- [Work instruction]: Only certain lines below are wanted: those starting at the line containing "Client: The target" and ending at the line containing "In silico complex, binder", both included, each retyped exactly.

______

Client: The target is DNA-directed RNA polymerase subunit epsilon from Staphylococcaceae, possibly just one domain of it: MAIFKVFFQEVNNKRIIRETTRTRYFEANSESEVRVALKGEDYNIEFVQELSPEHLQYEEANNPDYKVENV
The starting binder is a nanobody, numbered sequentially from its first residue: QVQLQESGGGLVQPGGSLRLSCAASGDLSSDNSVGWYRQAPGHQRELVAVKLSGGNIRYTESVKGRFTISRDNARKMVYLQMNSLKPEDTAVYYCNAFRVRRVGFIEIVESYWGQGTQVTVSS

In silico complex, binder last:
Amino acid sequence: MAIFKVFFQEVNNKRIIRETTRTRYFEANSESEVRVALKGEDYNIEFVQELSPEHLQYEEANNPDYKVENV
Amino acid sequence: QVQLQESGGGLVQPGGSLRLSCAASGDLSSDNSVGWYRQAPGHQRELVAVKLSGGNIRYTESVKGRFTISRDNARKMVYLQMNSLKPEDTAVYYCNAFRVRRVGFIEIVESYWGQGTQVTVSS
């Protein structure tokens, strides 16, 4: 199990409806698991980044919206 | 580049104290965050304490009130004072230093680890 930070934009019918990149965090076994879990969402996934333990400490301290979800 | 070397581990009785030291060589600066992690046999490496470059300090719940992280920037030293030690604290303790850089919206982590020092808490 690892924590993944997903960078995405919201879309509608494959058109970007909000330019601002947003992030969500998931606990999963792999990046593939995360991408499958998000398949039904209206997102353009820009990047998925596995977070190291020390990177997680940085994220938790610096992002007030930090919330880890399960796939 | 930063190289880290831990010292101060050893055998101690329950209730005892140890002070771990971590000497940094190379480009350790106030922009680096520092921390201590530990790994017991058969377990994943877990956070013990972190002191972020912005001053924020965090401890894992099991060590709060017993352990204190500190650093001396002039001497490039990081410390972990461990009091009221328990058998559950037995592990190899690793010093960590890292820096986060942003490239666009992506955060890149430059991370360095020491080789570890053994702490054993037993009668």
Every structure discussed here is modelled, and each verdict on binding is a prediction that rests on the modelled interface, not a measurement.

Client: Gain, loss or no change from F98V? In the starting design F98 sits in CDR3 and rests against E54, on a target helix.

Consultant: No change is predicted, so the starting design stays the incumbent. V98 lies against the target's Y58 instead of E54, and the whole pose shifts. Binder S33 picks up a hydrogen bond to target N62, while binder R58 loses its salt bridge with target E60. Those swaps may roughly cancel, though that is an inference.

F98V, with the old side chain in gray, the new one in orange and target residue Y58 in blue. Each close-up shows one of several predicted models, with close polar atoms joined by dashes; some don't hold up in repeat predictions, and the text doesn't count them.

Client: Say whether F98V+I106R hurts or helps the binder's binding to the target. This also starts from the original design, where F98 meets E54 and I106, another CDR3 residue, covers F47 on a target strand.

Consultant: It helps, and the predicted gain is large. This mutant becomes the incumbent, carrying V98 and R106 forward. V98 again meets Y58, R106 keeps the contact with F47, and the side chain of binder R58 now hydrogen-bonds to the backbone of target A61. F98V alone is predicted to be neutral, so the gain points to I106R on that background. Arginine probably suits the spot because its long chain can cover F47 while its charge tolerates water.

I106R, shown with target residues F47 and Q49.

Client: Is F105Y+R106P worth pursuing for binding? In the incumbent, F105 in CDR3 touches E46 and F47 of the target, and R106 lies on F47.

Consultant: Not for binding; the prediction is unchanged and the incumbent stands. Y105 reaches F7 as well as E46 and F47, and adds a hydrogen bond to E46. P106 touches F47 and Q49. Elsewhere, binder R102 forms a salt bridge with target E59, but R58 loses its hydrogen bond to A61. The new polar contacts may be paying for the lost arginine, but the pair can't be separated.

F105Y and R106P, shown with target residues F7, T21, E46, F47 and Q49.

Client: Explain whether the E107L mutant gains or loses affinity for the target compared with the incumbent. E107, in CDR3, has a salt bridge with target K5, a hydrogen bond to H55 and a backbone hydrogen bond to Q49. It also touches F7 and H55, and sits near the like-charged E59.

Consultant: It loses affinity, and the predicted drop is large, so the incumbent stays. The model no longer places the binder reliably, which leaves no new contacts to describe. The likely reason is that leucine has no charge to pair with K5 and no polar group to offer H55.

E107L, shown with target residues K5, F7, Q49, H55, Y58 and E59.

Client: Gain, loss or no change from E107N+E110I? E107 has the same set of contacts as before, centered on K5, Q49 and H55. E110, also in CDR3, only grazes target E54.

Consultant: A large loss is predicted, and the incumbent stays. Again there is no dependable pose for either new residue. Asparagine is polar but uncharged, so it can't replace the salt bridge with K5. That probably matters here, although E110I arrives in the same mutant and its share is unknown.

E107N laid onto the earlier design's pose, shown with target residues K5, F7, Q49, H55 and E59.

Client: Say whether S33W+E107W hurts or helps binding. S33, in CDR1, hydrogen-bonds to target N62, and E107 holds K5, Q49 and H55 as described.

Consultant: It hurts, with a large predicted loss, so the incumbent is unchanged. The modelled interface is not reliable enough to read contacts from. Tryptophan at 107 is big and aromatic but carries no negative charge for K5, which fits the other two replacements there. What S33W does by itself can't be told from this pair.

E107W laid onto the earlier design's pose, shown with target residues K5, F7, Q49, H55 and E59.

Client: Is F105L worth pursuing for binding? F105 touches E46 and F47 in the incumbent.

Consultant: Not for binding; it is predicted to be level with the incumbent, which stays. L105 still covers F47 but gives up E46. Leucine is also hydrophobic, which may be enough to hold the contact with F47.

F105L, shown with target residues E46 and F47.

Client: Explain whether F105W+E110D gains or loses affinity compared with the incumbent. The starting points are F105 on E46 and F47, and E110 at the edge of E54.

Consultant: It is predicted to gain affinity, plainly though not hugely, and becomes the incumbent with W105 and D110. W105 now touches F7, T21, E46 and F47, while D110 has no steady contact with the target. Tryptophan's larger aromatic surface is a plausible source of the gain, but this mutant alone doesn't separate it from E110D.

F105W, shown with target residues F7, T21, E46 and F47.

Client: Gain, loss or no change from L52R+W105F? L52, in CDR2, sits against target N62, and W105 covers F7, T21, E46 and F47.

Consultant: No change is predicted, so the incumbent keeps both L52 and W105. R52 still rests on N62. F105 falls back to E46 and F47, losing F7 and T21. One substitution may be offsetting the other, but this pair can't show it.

______

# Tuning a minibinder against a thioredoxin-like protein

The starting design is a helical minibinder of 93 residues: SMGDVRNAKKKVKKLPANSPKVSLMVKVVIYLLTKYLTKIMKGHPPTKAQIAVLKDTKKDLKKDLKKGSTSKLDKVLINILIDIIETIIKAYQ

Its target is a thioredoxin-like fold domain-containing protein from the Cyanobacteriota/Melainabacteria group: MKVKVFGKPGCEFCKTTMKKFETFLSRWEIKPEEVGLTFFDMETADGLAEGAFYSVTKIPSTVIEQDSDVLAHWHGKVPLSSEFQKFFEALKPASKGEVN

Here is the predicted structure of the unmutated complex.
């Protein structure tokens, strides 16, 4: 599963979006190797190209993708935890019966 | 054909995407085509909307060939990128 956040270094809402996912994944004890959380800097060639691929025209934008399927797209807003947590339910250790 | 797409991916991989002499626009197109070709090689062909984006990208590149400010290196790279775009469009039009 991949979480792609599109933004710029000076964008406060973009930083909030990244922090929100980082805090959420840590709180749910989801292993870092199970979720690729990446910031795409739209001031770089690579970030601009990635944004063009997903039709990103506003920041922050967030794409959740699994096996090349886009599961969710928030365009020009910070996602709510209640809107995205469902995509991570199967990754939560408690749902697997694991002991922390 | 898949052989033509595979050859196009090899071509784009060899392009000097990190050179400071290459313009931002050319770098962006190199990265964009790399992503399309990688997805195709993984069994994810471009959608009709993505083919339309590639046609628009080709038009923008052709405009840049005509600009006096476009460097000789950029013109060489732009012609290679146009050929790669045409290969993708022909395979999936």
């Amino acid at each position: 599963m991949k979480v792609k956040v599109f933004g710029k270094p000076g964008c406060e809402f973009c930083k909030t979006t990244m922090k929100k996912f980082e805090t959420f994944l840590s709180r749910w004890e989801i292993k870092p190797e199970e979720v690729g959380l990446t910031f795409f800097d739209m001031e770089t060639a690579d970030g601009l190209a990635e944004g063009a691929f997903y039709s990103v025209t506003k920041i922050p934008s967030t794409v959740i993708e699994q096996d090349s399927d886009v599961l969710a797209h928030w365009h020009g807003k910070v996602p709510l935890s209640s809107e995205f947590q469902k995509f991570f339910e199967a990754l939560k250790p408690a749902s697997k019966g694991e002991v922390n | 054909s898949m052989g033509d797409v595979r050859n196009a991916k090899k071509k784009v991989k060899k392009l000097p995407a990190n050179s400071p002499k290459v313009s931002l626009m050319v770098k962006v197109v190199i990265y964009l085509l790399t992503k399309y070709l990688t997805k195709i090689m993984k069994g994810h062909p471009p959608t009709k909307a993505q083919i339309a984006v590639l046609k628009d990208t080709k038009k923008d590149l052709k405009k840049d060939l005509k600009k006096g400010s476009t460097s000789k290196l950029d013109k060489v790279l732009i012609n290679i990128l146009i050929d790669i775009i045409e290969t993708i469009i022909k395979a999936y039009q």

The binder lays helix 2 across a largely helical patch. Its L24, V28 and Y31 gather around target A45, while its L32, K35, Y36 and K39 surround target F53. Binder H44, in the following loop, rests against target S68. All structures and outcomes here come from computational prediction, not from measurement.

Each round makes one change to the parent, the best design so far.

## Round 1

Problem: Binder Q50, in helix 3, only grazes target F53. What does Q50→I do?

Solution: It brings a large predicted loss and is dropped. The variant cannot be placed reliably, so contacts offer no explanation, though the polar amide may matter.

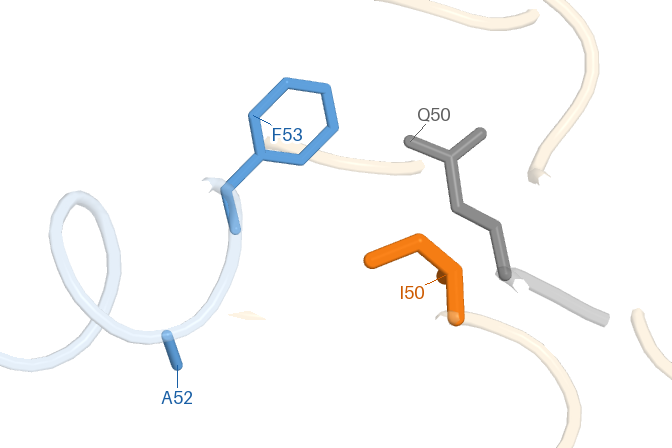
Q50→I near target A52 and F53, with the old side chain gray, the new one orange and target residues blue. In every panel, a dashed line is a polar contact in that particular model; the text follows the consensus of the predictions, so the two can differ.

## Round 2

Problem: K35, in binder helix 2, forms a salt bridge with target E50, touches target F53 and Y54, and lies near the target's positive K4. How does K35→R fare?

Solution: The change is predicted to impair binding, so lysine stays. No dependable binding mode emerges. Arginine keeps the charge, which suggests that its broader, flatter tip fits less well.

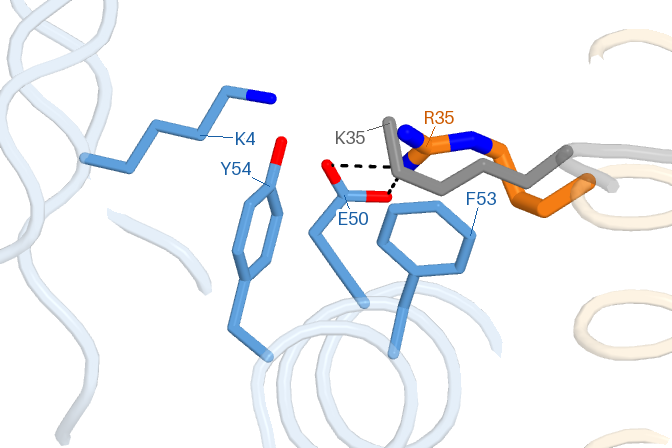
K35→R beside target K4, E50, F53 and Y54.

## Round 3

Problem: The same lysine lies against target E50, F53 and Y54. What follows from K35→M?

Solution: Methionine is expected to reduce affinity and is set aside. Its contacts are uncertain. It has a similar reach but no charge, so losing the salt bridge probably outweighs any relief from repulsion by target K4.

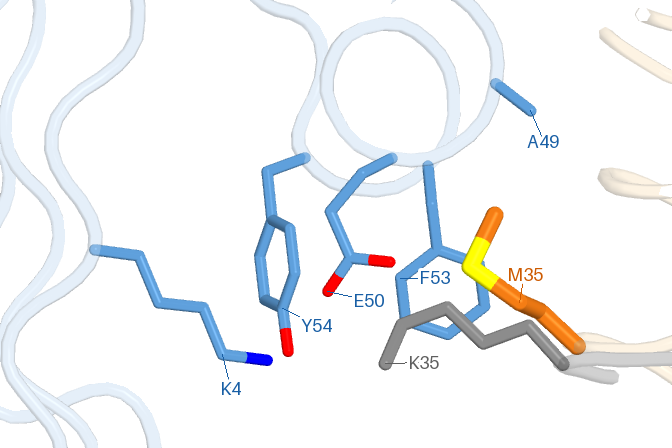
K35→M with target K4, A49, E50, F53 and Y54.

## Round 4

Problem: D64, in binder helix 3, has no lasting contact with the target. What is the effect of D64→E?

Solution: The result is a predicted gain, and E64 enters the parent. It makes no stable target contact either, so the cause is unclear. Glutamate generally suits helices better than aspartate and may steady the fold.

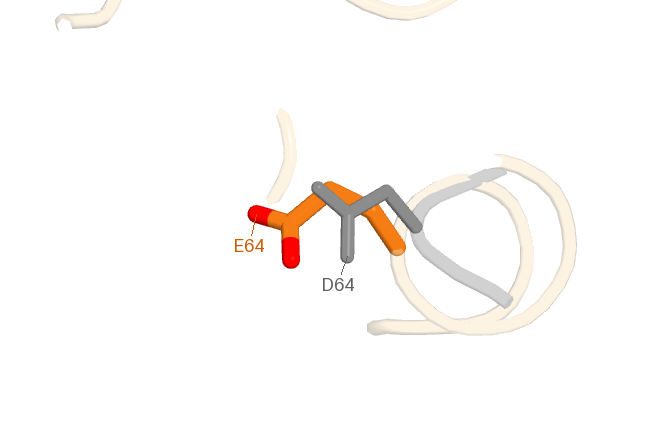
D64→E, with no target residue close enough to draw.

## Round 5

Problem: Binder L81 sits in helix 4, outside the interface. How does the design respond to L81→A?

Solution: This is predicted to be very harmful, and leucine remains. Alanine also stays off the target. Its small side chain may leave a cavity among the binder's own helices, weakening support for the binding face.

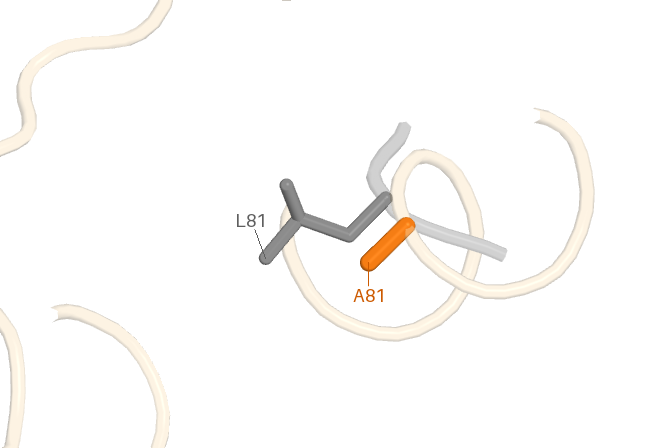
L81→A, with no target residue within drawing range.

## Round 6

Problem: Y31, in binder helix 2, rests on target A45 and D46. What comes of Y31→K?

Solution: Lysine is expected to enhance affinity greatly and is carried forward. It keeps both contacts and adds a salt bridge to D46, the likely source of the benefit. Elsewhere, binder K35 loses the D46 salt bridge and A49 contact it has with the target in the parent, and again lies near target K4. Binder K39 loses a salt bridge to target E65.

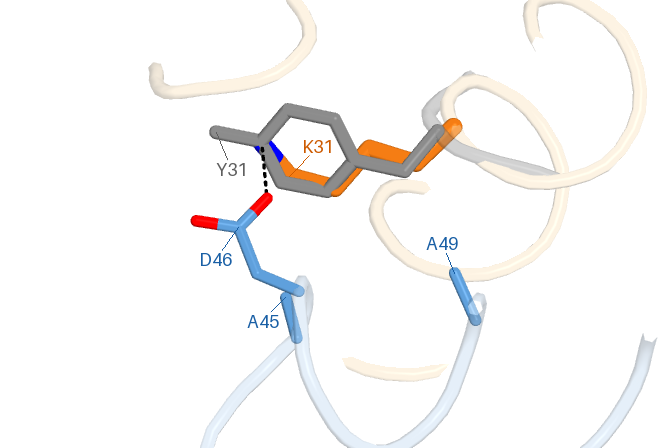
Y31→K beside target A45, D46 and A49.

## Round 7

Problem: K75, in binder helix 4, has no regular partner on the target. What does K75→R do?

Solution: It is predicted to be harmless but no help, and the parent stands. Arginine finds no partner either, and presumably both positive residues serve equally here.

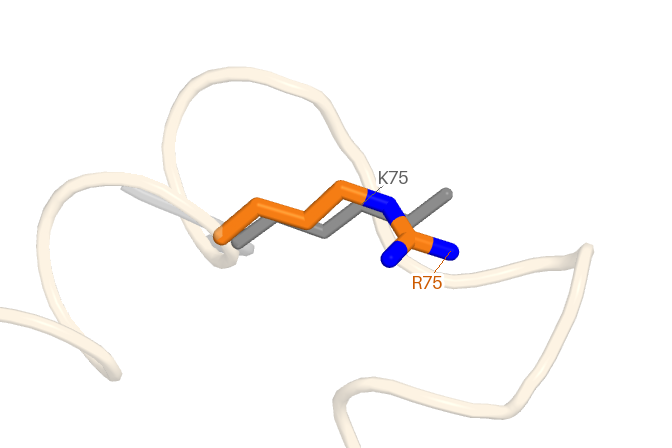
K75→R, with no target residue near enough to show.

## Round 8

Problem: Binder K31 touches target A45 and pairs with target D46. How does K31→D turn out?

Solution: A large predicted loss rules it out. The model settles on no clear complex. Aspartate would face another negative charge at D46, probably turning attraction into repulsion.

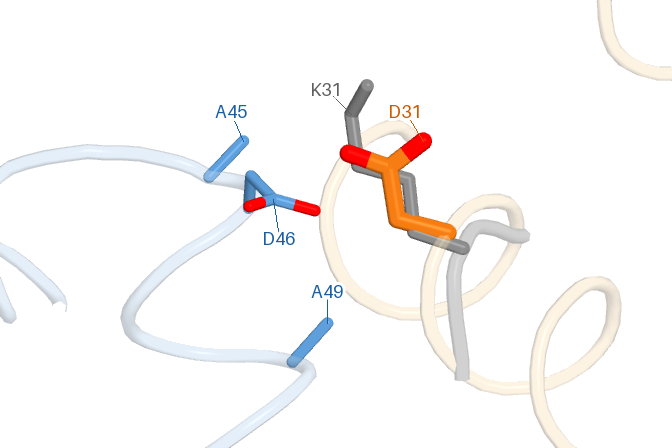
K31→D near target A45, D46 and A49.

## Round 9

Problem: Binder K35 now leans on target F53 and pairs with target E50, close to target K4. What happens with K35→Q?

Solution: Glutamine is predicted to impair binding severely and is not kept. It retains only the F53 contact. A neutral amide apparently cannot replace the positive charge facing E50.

______

- [Exercise result]:
Client: The target is DNA-directed RNA polymerase subunit epsilon from Staphylococcaceae, possibly just one domain of it: MAIFKVFFQEVNNKRIIRETTRTRYFEANSESEVRVALKGEDYNIEFVQELSPEHLQYEEANNPDYKVENV
The starting binder is a nanobody, numbered sequentially from its first residue: QVQLQESGGGLVQPGGSLRLSCAASGDLSSDNSVGWYRQAPGHQRELVAVKLSGGNIRYTESVKGRFTISRDNARKMVYLQMNSLKPEDTAVYYCNAFRVRRVGFIEIVESYWGQGTQVTVSS

In silico complex, binder last:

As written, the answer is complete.